It is a process that autonomist Marxism places at the centre of its analysis. This is a strand of Marxist theory associated particularly with the theorist Antonio Negri who drew on his experiences as an anti-authoritarian Communist in the Italian operaismo movement of the 1960s and 70s.
The Australian historian and political scientist, Verity Burgmann, has recently promoted this strand of Marxist theory to labour historians, in an article in International Labor and Working Class History, and to political scientists in her just published book, Globalization and Labour in the Twenty-First Century. Autonomism is the latest in a long tradition of Marxist critiques of economic determinism, starting with Gramsci in the 1920s and including J-P. Sartre, and E.P. Thompson.

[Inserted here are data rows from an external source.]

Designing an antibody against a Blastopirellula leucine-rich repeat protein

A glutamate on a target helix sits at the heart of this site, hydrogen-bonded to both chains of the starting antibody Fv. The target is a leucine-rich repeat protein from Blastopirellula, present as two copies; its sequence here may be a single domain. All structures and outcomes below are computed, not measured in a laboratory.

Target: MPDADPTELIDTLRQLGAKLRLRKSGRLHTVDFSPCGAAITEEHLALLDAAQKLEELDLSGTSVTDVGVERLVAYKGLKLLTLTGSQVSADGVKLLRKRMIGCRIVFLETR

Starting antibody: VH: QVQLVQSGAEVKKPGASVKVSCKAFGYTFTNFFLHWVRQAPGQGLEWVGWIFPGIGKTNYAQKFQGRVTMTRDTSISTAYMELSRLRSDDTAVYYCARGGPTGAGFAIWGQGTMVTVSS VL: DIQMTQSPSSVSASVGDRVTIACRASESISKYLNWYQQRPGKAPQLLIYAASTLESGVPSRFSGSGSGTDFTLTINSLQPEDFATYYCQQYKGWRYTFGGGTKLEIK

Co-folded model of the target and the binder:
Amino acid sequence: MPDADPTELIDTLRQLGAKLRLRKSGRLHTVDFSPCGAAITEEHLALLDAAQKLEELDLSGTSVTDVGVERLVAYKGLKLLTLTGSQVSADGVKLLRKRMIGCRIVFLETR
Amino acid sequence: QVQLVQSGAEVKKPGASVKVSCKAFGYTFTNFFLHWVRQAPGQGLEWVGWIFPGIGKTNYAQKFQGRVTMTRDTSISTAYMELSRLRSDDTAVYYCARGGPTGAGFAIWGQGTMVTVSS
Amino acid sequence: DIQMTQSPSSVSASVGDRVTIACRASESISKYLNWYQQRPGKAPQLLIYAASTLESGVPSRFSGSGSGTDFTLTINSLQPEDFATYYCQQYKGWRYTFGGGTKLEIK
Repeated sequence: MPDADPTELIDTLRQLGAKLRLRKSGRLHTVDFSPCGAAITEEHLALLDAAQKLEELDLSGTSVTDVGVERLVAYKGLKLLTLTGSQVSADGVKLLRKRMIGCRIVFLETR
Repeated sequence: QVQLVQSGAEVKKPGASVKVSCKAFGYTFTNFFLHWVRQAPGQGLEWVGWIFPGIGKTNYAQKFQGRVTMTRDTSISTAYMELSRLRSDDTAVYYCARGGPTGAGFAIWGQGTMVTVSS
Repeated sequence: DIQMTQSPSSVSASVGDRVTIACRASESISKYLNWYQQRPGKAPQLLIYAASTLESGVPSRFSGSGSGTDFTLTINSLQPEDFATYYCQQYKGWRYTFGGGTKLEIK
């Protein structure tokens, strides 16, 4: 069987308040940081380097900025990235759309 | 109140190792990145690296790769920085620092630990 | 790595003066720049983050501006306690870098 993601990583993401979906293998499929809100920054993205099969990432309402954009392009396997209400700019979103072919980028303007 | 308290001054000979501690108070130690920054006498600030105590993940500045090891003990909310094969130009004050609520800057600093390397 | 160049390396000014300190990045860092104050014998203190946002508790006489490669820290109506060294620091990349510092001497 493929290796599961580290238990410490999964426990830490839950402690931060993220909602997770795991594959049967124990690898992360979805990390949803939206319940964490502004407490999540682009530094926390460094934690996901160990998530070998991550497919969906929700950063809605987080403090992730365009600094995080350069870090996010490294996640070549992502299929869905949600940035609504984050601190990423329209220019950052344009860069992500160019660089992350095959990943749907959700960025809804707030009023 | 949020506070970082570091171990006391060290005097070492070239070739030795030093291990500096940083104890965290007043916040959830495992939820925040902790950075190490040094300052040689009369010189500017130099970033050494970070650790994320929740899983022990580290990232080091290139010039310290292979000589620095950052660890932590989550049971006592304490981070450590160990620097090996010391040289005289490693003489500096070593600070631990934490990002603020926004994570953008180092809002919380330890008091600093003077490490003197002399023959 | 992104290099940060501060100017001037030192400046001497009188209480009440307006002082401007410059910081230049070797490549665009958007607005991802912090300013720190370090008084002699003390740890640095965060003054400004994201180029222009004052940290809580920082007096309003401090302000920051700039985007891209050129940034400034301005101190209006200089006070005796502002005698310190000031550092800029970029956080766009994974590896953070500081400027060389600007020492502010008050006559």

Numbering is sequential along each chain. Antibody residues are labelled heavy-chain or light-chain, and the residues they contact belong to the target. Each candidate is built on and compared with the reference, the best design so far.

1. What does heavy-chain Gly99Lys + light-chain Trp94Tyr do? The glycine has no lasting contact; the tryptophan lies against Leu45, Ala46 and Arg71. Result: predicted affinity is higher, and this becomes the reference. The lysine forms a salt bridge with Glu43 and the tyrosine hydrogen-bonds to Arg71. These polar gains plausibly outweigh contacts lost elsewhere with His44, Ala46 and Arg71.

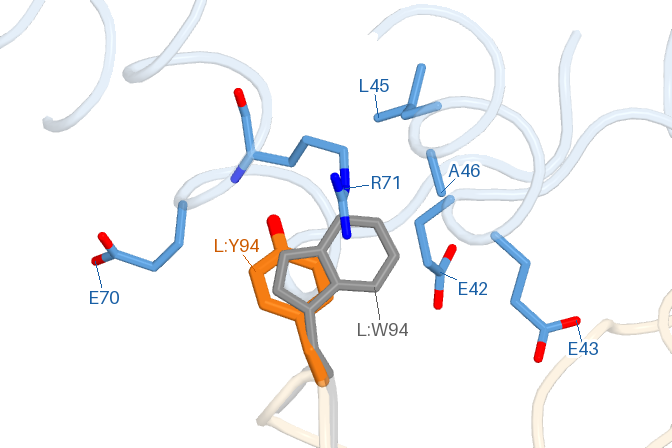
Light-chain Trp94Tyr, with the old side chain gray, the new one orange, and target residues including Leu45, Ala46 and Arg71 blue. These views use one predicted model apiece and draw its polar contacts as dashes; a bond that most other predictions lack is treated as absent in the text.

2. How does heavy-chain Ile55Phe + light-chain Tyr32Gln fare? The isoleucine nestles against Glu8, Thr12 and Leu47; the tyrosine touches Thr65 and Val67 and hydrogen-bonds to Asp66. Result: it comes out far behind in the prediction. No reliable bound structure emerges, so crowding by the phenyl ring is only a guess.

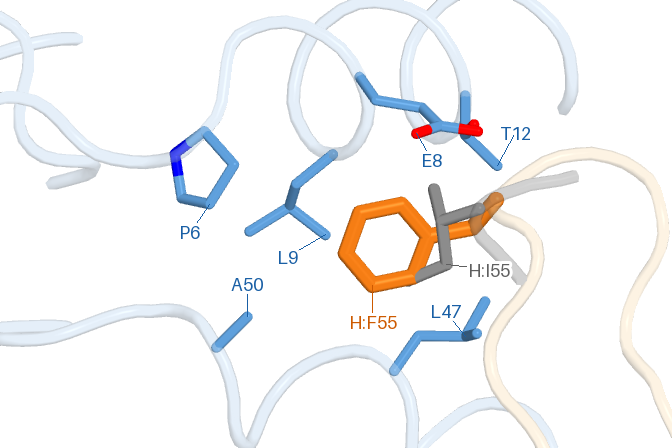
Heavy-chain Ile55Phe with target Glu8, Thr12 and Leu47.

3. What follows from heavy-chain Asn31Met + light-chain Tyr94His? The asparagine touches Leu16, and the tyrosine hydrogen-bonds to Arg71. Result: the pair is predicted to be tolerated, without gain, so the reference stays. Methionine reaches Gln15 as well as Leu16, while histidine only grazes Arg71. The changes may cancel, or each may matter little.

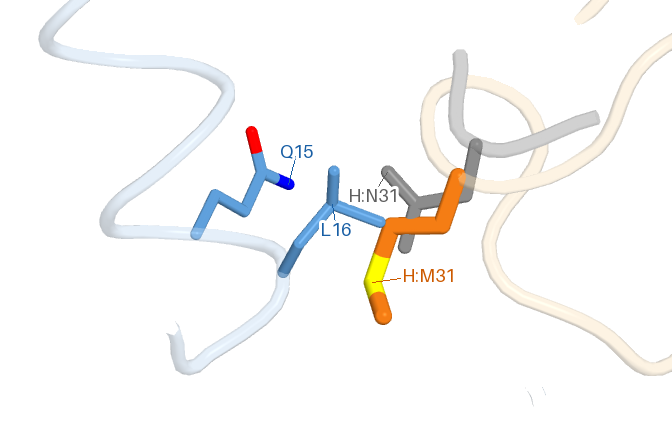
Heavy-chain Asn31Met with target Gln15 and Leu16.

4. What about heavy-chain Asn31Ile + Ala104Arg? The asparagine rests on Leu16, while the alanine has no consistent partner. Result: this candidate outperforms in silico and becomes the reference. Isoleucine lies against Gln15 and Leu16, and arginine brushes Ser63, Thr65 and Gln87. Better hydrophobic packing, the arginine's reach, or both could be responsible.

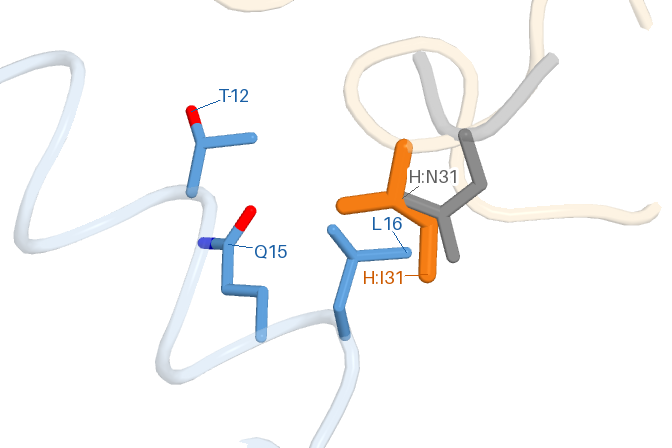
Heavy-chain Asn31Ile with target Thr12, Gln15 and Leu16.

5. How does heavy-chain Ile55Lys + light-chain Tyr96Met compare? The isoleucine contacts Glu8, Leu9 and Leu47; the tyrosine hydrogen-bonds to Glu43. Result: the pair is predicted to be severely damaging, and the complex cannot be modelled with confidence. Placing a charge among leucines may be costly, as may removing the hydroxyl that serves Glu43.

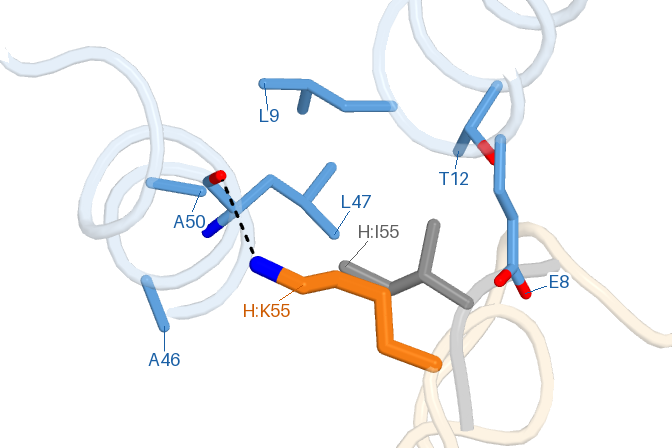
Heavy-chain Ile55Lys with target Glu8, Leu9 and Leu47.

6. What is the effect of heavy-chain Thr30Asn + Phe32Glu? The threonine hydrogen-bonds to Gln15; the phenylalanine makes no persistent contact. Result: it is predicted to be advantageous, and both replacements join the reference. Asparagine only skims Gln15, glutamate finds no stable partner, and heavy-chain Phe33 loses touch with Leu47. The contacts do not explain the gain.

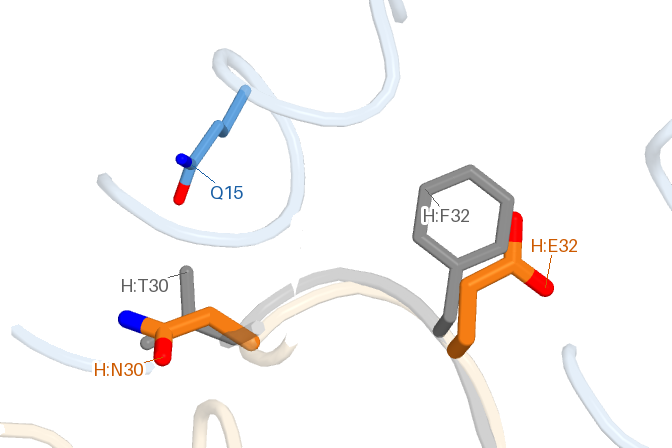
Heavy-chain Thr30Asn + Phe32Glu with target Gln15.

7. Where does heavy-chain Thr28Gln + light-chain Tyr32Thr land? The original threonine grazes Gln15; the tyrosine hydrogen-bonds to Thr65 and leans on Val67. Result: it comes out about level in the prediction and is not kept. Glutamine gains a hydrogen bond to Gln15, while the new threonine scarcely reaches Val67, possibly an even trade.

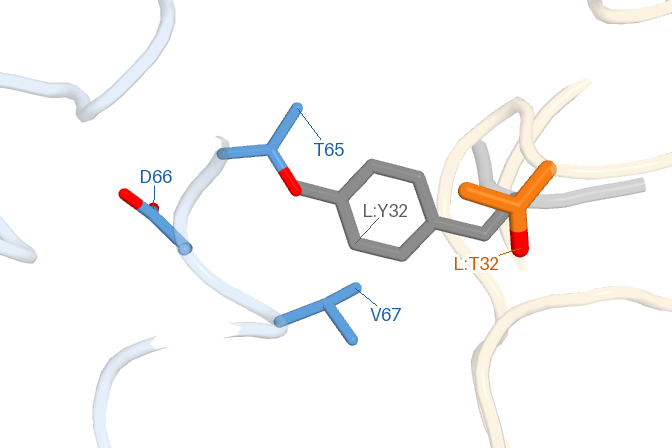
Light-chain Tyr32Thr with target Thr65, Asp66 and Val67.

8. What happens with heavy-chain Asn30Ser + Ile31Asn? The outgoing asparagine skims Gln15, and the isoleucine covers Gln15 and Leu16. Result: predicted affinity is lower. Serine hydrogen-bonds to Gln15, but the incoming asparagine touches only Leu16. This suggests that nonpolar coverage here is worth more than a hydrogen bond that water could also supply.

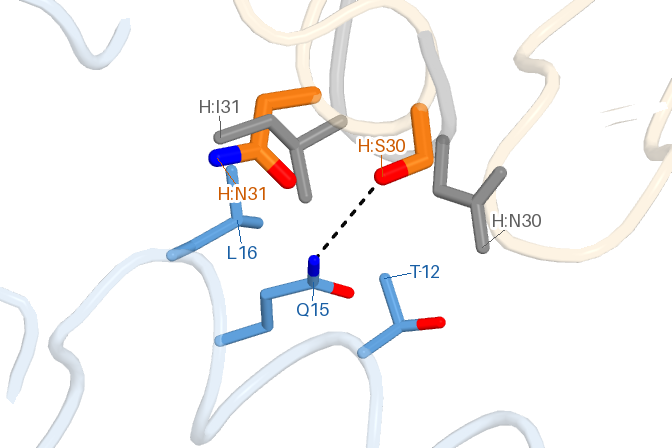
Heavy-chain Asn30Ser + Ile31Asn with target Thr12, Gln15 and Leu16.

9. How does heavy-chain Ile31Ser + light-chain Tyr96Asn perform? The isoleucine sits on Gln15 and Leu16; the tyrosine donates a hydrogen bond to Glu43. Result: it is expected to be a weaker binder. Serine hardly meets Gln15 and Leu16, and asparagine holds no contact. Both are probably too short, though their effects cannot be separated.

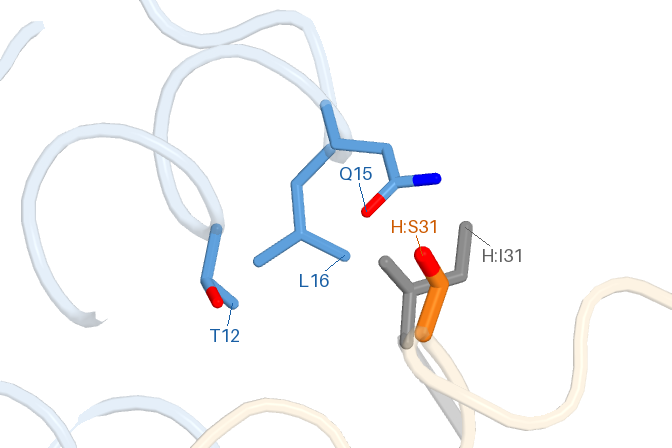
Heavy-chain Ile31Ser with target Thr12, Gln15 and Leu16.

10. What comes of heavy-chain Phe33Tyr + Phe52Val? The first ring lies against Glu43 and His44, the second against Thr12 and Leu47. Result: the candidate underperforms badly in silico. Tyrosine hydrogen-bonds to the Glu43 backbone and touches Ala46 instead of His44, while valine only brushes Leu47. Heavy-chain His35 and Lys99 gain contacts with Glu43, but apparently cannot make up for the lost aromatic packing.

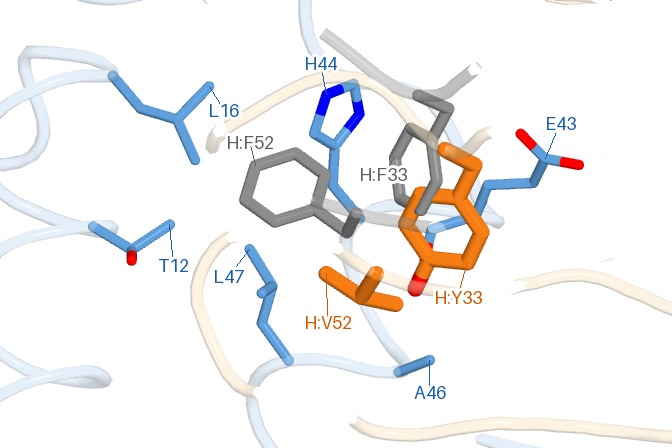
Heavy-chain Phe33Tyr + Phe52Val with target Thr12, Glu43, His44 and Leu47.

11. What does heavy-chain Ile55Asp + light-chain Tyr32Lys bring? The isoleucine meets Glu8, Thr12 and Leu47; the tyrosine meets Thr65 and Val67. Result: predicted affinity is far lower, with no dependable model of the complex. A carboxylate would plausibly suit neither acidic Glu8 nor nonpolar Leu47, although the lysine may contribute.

Amongst recent historians, Peter Linebaugh and Marcus Rediker are often cited as contributing to this anti-determinism through their book, The Many-Headed Hydra: Sailors, Slaves, Commoners, and the Hidden History of the Revolutionary Atlantic. Burgmann argues that although the earlier Marxist anti-determinism recognised the agency, subjectivity and class consciousness of the working class, it still worked with the ‘classical’ or ‘second international’ understanding that capital accumulation and exploitation shaped the existence of the working class. Workers might have agency but they would always be reactive.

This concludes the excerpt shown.